(Stored data entries)
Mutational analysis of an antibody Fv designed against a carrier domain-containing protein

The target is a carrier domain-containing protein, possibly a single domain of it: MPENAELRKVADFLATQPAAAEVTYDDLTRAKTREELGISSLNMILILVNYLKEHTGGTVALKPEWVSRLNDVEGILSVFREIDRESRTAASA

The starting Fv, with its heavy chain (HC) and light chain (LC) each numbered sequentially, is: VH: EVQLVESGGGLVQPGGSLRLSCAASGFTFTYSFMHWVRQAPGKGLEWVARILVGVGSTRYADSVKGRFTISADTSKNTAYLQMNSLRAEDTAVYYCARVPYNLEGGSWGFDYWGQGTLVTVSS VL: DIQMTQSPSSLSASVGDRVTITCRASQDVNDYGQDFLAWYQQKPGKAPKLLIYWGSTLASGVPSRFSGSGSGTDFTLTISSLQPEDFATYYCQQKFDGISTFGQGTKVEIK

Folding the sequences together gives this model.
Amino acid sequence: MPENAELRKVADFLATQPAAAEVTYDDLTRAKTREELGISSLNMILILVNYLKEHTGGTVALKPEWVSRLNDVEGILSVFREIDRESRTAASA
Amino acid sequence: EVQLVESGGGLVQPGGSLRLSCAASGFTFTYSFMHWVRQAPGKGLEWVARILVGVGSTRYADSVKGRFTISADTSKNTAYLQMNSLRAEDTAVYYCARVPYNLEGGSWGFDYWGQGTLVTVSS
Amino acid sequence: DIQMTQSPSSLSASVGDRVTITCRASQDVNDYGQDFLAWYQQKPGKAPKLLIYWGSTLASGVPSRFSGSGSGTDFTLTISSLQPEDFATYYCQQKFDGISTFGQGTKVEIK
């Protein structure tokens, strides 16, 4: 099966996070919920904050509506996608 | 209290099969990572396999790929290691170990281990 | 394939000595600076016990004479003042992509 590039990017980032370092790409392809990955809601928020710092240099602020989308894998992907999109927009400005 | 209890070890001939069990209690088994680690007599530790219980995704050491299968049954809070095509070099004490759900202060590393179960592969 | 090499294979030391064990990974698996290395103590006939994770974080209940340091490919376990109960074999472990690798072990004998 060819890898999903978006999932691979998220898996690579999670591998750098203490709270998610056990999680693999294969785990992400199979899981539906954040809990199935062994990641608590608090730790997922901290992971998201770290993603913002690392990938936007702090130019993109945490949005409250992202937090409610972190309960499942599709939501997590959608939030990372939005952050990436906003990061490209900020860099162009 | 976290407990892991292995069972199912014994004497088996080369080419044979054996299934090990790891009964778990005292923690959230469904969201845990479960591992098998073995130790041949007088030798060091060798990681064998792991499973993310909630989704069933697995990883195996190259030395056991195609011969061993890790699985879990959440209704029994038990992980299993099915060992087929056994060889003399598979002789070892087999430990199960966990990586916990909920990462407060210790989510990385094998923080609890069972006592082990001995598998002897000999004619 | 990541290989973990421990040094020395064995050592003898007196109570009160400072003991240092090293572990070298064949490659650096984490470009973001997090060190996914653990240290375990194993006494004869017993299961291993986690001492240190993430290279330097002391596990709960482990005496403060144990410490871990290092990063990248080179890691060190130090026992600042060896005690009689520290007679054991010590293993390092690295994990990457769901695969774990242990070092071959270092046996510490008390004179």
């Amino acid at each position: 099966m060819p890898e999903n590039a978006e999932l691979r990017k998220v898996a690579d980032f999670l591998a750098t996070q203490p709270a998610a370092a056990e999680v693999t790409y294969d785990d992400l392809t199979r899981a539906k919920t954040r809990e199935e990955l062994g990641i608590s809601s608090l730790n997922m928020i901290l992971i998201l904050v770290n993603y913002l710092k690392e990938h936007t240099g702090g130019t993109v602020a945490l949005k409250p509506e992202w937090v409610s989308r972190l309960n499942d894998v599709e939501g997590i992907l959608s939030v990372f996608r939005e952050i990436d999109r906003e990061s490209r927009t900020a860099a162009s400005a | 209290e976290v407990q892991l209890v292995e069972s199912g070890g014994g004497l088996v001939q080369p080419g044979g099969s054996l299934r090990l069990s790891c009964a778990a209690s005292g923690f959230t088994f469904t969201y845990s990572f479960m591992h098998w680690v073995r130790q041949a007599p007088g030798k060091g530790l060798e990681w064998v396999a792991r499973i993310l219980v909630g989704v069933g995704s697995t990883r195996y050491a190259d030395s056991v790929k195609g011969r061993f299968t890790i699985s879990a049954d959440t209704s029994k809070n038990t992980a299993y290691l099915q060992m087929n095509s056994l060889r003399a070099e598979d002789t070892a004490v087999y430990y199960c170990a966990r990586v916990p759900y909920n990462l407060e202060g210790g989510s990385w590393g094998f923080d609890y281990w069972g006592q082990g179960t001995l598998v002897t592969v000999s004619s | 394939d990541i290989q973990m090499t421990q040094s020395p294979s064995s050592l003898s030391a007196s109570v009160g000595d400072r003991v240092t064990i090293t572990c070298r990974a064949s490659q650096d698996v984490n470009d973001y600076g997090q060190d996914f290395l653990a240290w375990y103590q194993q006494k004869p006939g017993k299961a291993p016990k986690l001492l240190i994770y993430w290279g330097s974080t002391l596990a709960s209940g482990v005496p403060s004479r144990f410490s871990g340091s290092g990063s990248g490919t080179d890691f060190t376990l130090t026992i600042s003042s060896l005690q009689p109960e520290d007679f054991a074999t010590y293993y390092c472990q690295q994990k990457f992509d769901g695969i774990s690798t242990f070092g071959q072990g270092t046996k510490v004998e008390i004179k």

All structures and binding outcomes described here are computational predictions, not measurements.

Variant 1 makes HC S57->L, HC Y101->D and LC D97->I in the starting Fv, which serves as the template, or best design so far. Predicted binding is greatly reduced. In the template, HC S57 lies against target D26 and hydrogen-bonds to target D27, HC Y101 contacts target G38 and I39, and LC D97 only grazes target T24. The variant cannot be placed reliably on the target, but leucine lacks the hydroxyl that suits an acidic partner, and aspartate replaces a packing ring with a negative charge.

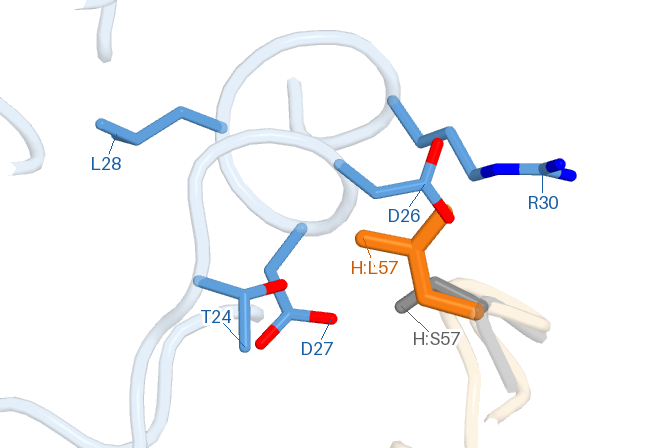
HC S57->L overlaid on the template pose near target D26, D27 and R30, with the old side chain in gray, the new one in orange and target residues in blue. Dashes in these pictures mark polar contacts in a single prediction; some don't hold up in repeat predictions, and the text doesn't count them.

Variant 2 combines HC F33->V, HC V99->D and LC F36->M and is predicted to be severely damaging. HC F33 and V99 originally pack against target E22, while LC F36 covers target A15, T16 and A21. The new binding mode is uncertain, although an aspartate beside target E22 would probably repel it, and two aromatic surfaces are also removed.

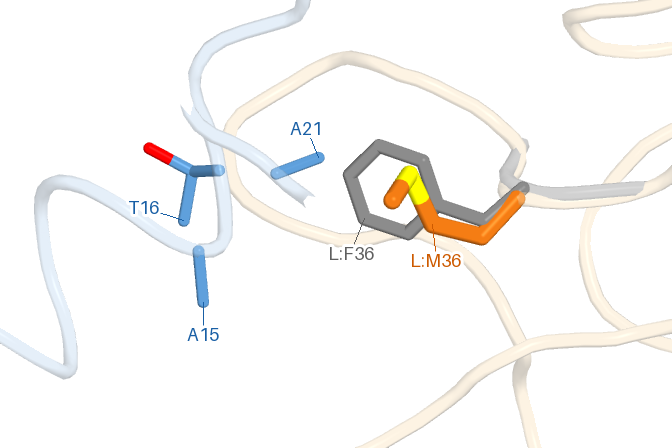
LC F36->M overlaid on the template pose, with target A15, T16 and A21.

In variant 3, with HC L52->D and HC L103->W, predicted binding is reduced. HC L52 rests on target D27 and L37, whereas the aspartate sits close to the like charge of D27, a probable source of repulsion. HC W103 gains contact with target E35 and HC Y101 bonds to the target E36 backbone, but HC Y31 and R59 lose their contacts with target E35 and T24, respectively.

§ **Exercise requirements**
Reproduce all lines above exactly. Leave the images out.

§ **Task response**
Mutational analysis of an antibody Fv designed against a carrier domain-containing protein

The target is a carrier domain-containing protein, possibly a single domain of it: MPENAELRKVADFLATQPAAAEVTYDDLTRAKTREELGISSLNMILILVNYLKEHTGGTVALKPEWVSRLNDVEGILSVFREIDRESRTAASA

The starting Fv, with its heavy chain (HC) and light chain (LC) each numbered sequentially, is: VH: EVQLVESGGGLVQPGGSLRLSCAASGFTFTYSFMHWVRQAPGKGLEWVARILVGVGSTRYADSVKGRFTISADTSKNTAYLQMNSLRAEDTAVYYCARVPYNLEGGSWGFDYWGQGTLVTVSS VL: DIQMTQSPSSLSASVGDRVTITCRASQDVNDYGQDFLAWYQQKPGKAPKLLIYWGSTLASGVPSRFSGSGSGTDFTLTISSLQPEDFATYYCQQKFDGISTFGQGTKVEIK

Folding the sequences together gives this model.
Amino acid sequence: MPENAELRKVADFLATQPAAAEVTYDDLTRAKTREELGISSLNMILILVNYLKEHTGGTVALKPEWVSRLNDVEGILSVFREIDRESRTAASA
Amino acid sequence: EVQLVESGGGLVQPGGSLRLSCAASGFTFTYSFMHWVRQAPGKGLEWVARILVGVGSTRYADSVKGRFTISADTSKNTAYLQMNSLRAEDTAVYYCARVPYNLEGGSWGFDYWGQGTLVTVSS
Amino acid sequence: DIQMTQSPSSLSASVGDRVTITCRASQDVNDYGQDFLAWYQQKPGKAPKLLIYWGSTLASGVPSRFSGSGSGTDFTLTISSLQPEDFATYYCQQKFDGISTFGQGTKVEIK
């Protein structure tokens, strides 16, 4: 099966996070919920904050509506996608 | 209290099969990572396999790929290691170990281990 | 394939000595600076016990004479003042992509 590039990017980032370092790409392809990955809601928020710092240099602020989308894998992907999109927009400005 | 209890070890001939069990209690088994680690007599530790219980995704050491299968049954809070095509070099004490759900202060590393179960592969 | 090499294979030391064990990974698996290395103590006939994770974080209940340091490919376990109960074999472990690798072990004998 060819890898999903978006999932691979998220898996690579999670591998750098203490709270998610056990999680693999294969785990992400199979899981539906954040809990199935062994990641608590608090730790997922901290992971998201770290993603913002690392990938936007702090130019993109945490949005409250992202937090409610972190309960499942599709939501997590959608939030990372939005952050990436906003990061490209900020860099162009 | 976290407990892991292995069972199912014994004497088996080369080419044979054996299934090990790891009964778990005292923690959230469904969201845990479960591992098998073995130790041949007088030798060091060798990681064998792991499973993310909630989704069933697995990883195996190259030395056991195609011969061993890790699985879990959440209704029994038990992980299993099915060992087929056994060889003399598979002789070892087999430990199960966990990586916990909920990462407060210790989510990385094998923080609890069972006592082990001995598998002897000999004619 | 990541290989973990421990040094020395064995050592003898007196109570009160400072003991240092090293572990070298064949490659650096984490470009973001997090060190996914653990240290375990194993006494004869017993299961291993986690001492240190993430290279330097002391596990709960482990005496403060144990410490871990290092990063990248080179890691060190130090026992600042060896005690009689520290007679054991010590293993390092690295994990990457769901695969774990242990070092071959270092046996510490008390004179």
């Amino acid at each position: 099966m060819p890898e999903n590039a978006e999932l691979r990017k998220v898996a690579d980032f999670l591998a750098t996070q203490p709270a998610a370092a056990e999680v693999t790409y294969d785990d992400l392809t199979r899981a539906k919920t954040r809990e199935e990955l062994g990641i608590s809601s608090l730790n997922m928020i901290l992971i998201l904050v770290n993603y913002l710092k690392e990938h936007t240099g702090g130019t993109v602020a945490l949005k409250p509506e992202w937090v409610s989308r972190l309960n499942d894998v599709e939501g997590i992907l959608s939030v990372f996608r939005e952050i990436d999109r906003e990061s490209r927009t900020a860099a162009s400005a | 209290e976290v407990q892991l209890v292995e069972s199912g070890g014994g004497l088996v001939q080369p080419g044979g099969s054996l299934r090990l069990s790891c009964a778990a209690s005292g923690f959230t088994f469904t969201y845990s990572f479960m591992h098998w680690v073995r130790q041949a007599p007088g030798k060091g530790l060798e990681w064998v396999a792991r499973i993310l219980v909630g989704v069933g995704s697995t990883r195996y050491a190259d030395s056991v790929k195609g011969r061993f299968t890790i699985s879990a049954d959440t209704s029994k809070n038990t992980a299993y290691l099915q060992m087929n095509s056994l060889r003399a070099e598979d002789t070892a004490v087999y430990y199960c170990a966990r990586v916990p759900y909920n990462l407060e202060g210790g989510s990385w590393g094998f923080d609890y281990w069972g006592q082990g179960t001995l598998v002897t592969v000999s004619s | 394939d990541i290989q973990m090499t421990q040094s020395p294979s064995s050592l003898s030391a007196s109570v009160g000595d400072r003991v240092t064990i090293t572990c070298r990974a064949s490659q650096d698996v984490n470009d973001y600076g997090q060190d996914f290395l653990a240290w375990y103590q194993q006494k004869p006939g017993k299961a291993p016990k986690l001492l240190i994770y993430w290279g330097s974080t002391l596990a709960s209940g482990v005496p403060s004479r144990f410490s871990g340091s290092g990063s990248g490919t080179d890691f060190t376990l130090t026992i600042s003042s060896l005690q009689p109960e520290d007679f054991a074999t010590y293993y390092c472990q690295q994990k990457f992509d769901g695969i774990s690798t242990f070092g071959q072990g270092t046996k510490v004998e008390i004179k």

All structures and binding outcomes described here are computational predictions, not measurements.

Variant 1 makes HC S57->L, HC Y101->D and LC D97->I in the starting Fv, which serves as the template, or best design so far. Predicted binding is greatly reduced. In the template, HC S57 lies against target D26 and hydrogen-bonds to target D27, HC Y101 contacts target G38 and I39, and LC D97 only grazes target T24. The variant cannot be placed reliably on the target, but leucine lacks the hydroxyl that suits an acidic partner, and aspartate replaces a packing ring with a negative charge.

HC S57->L overlaid on the template pose near target D26, D27 and R30, with the old side chain in gray, the new one in orange and target residues in blue. Dashes in these pictures mark polar contacts in a single prediction; some don't hold up in repeat predictions, and the text doesn't count them.

Variant 2 combines HC F33->V, HC V99->D and LC F36->M and is predicted to be severely damaging. HC F33 and V99 originally pack against target E22, while LC F36 covers target A15, T16 and A21. The new binding mode is uncertain, although an aspartate beside target E22 would probably repel it, and two aromatic surfaces are also removed.

LC F36->M overlaid on the template pose, with target A15, T16 and A21.

In variant 3, with HC L52->D and HC L103->W, predicted binding is reduced. HC L52 rests on target D27 and L37, whereas the aspartate sits close to the like charge of D27, a probable source of repulsion. HC W103 gains contact with target E35 and HC Y101 bonds to the target E36 backbone, but HC Y31 and R59 lose their contacts with target E35 and T24, respectively.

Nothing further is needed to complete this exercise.